Schon als kleines Mädchen war Sasha (Lilas-Rose Cantin) anders als andere Vampirkinder. Beim Anblick von Horrorvideos bekam sie nämlich keinen Kohldampf, sondern hielt sich die Augen zu und wollte zu ihrem Papa Aurélien (Steve Laplante) auf den Arm. Ein paar Jahre später ist aus Sasha (jetzt: Sara Monpetit) eine sensible Teenagerin geworden, die es einfach nicht übers Herz bringt, wehrlosen Menschen etwas anzutun – weshalb sie sich ausschließlich von Blutkonserven aus dem elterlichen Kühlschrank ernährt. Doch irgendwann reicht es ihrer Mutter Georgette (Sophie Cadieux). Die will, dass ihre Tochter nun endlich lernt, auf eigenen Beinen zu stehen, und dreht ihr kurzerhand den Lebenssaft-Hahn ab. Da trifft es sich eigentlich ganz gut, dass der vor Hunger fast eingehenden Sasha ausgerechnet der eigenwillige Paul (Félix-Antoine Bénard) über den Weg läuft. Denn der spielt ohnehin mit dem Gedanken, sein Leben zu beenden. Zudem träumt er davon, mit seinem Tod noch jemanden retten zu können. Perfekte Voraussetzungen für Sashas ersten Mord also, sollte man denken...

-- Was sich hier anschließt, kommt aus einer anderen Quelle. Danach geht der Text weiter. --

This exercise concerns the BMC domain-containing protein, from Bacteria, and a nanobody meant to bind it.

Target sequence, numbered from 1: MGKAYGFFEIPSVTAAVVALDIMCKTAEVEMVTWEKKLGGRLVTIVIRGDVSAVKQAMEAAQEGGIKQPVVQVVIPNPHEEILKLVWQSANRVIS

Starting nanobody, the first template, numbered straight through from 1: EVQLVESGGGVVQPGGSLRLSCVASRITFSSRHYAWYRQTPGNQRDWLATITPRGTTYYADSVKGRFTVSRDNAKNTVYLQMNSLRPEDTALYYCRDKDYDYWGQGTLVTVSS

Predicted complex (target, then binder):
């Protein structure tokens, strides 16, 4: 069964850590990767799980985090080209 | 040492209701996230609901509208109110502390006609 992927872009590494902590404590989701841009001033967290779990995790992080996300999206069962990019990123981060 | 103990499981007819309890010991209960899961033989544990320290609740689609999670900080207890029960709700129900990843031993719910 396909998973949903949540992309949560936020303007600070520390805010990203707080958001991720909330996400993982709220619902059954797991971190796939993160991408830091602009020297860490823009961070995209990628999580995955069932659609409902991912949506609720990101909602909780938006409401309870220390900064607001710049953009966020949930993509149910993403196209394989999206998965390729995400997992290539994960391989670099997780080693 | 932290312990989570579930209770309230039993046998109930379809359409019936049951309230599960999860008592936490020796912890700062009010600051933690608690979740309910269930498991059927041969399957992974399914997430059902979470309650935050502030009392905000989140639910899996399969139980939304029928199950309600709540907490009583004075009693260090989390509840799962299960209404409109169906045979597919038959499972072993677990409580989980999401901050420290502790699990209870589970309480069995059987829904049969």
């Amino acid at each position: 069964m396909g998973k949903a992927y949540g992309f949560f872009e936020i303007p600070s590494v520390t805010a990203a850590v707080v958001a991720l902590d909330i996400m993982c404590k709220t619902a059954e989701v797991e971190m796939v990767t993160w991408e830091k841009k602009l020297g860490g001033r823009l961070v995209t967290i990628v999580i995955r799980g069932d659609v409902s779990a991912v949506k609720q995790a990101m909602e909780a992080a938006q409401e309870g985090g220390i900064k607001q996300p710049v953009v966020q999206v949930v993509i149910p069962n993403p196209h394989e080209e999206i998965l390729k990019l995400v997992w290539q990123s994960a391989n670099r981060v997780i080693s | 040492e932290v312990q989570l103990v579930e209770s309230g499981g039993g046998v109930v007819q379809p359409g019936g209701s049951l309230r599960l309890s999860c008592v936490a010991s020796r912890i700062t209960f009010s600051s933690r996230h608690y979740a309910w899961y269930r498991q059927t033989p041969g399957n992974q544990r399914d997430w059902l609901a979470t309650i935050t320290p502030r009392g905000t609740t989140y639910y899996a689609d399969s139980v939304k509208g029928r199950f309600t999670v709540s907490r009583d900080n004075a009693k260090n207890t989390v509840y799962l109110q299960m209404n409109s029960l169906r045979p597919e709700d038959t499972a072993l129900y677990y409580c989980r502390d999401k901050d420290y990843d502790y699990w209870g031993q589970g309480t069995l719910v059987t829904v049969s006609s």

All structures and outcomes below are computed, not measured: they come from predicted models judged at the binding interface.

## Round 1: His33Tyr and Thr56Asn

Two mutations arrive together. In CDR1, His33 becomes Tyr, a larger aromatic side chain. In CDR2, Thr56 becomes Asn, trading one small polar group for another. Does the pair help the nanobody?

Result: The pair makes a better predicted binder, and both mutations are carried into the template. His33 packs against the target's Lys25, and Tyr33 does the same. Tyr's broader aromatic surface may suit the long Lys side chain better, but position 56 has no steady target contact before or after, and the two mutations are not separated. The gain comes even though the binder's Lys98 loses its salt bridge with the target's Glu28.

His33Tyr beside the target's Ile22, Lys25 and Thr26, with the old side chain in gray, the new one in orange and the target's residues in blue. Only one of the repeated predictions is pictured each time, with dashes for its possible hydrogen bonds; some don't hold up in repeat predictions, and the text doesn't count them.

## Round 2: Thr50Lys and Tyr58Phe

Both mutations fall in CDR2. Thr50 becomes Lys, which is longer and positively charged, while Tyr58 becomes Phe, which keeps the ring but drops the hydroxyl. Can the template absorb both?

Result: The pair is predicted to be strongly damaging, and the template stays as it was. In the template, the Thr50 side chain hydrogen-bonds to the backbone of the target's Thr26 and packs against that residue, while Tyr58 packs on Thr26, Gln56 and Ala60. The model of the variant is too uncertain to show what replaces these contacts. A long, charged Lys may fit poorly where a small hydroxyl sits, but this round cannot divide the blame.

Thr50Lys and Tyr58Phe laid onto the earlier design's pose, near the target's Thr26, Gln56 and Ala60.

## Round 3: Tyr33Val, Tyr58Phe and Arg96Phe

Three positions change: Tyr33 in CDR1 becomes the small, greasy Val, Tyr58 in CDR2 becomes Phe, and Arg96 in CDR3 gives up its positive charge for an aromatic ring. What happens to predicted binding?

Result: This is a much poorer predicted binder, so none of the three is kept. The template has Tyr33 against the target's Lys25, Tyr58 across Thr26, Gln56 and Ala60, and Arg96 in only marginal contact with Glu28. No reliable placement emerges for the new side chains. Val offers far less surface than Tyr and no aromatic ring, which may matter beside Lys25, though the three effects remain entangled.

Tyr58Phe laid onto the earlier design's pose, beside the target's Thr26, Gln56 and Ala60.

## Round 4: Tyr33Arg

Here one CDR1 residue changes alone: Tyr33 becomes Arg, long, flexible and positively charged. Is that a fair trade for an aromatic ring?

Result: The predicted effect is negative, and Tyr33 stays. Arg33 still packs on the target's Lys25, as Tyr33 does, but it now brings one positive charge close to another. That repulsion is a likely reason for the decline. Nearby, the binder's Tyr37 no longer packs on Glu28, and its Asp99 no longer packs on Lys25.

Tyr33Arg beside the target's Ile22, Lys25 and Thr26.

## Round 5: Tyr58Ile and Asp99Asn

In einer Filmwelt, die dem Übernatürlichen mittlerweile allzu oft seine Tiefe nimmt, gelingt es dem kanadischen Film "Feinfühlige Vampirin sucht lebensmüdes Opfer", frischen Atem - oder besser gesagt: frisches Blut - in das Vampirgenre zu bringen. Regisseurin Clara Varné hat mit diesem außergewöhnlichen Werk nicht nur einen kunstvoll inszenierten Liebesfilm geschaffen, sondern auch ein melancholisches Porträt zweier verlorener Seelen, die sich im Schatten des Todes ineinander verheddern.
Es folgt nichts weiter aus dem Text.